Yine aynı yerde bu karıncalardan dört beş kat büyük başka bir karınca, bu karıncalardan birini yemek için yakaladı. Arkasından bacağına başka bir karınca yapıştı. Çok sıkı yapışmıştı. Büyük karınca ne kadar silkelese da onu düşüremiyordu. Bu arada diğer karıncalara sinyal gitmiş olmalı ki onun etrafını onlarca karınca sarıp kıskıvrak yakalayıp götürdüler.
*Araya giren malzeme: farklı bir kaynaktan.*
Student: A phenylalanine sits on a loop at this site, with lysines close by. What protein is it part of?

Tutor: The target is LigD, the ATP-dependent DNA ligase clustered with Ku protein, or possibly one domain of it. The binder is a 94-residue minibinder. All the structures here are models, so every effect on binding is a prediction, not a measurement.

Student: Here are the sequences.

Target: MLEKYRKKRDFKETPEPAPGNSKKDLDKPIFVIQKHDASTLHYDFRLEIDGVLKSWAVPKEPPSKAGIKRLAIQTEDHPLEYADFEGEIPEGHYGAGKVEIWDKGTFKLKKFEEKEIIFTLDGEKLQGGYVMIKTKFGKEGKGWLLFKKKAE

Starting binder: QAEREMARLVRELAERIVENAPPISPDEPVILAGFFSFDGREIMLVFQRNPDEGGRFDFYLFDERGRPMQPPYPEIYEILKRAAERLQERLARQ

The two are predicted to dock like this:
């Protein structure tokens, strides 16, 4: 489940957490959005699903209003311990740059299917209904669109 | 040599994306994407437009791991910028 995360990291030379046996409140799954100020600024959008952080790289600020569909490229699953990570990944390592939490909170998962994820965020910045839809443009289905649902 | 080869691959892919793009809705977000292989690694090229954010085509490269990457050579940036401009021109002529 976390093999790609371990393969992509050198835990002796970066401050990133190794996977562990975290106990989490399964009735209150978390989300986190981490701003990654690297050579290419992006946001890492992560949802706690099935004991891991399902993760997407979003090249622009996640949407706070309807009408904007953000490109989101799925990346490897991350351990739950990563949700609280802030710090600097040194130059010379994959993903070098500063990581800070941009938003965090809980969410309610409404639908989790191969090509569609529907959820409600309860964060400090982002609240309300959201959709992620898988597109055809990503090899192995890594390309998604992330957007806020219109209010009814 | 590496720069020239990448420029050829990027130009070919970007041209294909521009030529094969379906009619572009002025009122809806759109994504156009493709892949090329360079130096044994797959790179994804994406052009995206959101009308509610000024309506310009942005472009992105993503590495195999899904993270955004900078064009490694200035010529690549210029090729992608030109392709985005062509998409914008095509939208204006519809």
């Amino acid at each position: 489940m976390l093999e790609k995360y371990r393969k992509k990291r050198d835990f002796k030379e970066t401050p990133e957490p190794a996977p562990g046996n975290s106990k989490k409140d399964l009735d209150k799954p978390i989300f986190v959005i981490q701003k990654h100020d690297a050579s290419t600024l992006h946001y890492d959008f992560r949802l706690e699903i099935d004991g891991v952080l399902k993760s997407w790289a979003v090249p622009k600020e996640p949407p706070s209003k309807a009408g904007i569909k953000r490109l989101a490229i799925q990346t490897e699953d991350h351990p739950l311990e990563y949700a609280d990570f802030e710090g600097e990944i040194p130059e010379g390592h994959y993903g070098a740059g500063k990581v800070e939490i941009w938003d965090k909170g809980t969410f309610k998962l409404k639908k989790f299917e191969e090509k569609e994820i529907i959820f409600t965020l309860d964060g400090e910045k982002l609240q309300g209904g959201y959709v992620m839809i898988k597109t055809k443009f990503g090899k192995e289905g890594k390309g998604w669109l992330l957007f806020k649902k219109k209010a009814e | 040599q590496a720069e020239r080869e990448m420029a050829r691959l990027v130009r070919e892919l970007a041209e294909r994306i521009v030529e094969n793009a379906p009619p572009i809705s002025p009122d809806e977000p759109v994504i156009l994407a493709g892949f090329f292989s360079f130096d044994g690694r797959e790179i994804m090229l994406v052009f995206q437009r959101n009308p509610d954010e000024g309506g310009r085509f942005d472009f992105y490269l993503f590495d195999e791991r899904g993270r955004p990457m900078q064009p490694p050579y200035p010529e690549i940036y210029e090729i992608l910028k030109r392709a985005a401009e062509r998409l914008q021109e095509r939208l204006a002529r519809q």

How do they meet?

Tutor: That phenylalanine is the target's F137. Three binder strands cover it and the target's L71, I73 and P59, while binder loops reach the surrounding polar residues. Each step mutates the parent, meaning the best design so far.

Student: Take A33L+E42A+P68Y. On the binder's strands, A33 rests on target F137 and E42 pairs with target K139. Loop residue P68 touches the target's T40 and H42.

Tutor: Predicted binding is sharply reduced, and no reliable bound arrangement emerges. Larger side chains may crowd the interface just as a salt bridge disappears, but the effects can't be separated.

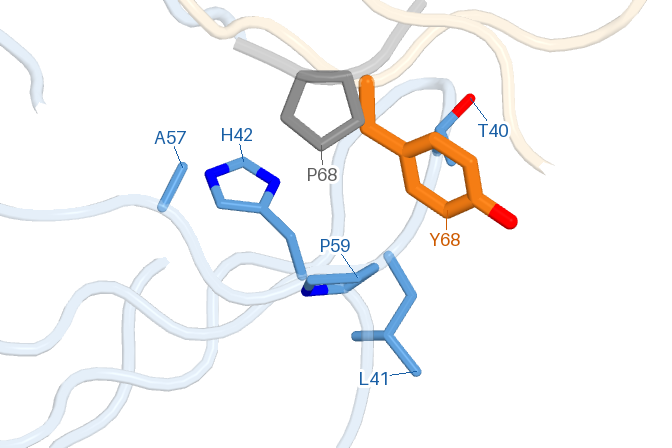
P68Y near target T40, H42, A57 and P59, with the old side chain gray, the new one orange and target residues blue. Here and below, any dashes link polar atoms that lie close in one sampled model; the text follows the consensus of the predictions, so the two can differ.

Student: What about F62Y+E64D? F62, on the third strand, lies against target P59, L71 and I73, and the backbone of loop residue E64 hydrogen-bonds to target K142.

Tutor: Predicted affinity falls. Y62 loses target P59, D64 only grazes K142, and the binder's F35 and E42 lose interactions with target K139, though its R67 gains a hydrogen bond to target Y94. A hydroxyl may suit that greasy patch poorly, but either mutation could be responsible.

Kendimin bizzat tanık olduğum başka bir olay da arılarla ilgili: Arılara bakıyordum büyük bir eşek arısı kovanın önünde dolaşıyordu. Eşek arısı normal bal arılarının birkaç misli büyüklüğünde… Bal arıları kovanın önünde kümelenmişlerdi. Eşek arısı kovana yaklaştığında onlar hep beraber arka ayakları üzerine yükselerek onu yakalamaya çalışıyorlardı. Sonunda eşek arısı arılardan birini kapmak için yaklaşınca bal arıları onu ayaklarından yakaladılar ve bir top halinde hep beraber yere düştüler. Eşek arısı arılar tarafından sarılmıştı. Topak içerisindeki yüzlerce arı onun etrafında sürekli hareket ederek bir süre sonra onun ölüsünü hareketsiz yerde bırakıp ayrıldılar.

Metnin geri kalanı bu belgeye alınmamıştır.